• _Supplied information_:
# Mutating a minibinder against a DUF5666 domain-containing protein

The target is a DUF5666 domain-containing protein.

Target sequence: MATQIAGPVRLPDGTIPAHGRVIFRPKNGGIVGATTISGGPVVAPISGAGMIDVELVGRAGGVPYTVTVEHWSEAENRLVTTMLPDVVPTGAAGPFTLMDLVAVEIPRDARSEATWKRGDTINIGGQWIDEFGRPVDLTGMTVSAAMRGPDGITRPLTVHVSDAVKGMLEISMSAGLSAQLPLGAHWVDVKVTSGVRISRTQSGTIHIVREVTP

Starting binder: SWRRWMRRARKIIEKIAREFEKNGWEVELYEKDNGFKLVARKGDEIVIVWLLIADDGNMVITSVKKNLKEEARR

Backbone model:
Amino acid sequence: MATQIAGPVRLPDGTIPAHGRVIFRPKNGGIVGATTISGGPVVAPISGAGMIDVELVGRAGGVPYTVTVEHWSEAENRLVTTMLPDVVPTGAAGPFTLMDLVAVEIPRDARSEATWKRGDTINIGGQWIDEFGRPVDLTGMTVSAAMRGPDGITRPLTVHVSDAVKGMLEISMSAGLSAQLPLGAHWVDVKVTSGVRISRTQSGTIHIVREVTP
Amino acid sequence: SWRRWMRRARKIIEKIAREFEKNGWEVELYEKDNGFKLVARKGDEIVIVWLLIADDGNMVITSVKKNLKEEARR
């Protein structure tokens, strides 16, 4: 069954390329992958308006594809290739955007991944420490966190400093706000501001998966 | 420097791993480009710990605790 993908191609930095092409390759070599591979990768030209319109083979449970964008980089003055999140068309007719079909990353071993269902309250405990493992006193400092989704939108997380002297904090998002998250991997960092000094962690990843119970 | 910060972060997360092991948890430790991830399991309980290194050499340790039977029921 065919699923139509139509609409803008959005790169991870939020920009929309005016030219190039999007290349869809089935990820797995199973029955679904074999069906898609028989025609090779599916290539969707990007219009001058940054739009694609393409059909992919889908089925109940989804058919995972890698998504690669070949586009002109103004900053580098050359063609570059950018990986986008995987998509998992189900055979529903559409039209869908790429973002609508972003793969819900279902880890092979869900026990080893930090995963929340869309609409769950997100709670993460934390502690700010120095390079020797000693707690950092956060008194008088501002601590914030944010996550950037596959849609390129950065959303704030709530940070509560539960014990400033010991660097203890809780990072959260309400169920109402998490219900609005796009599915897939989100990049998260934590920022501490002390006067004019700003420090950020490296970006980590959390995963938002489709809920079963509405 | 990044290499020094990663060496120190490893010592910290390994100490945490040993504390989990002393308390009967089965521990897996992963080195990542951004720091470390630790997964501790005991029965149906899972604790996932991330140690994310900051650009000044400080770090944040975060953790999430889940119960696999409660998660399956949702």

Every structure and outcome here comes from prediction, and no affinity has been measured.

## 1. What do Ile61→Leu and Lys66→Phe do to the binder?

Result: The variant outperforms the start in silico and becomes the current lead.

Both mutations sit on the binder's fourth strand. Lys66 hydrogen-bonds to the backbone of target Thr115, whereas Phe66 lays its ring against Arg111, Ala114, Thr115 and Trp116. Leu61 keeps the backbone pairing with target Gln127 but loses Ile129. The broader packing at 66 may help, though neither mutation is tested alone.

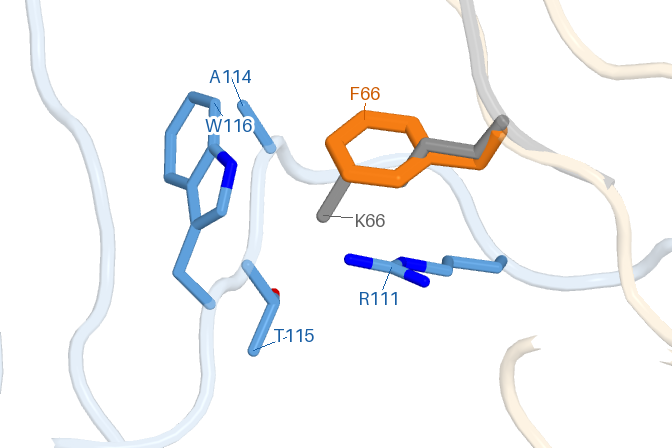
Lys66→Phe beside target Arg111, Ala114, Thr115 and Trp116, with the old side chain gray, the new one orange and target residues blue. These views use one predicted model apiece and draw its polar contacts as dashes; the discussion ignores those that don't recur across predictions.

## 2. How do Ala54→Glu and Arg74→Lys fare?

• _Exercise prompt_: Copy every line of the material in which the word "containing" occurs.

• _Answer to this exercise_:
# Mutating a minibinder against a DUF5666 domain-containing protein
The target is a DUF5666 domain-containing protein.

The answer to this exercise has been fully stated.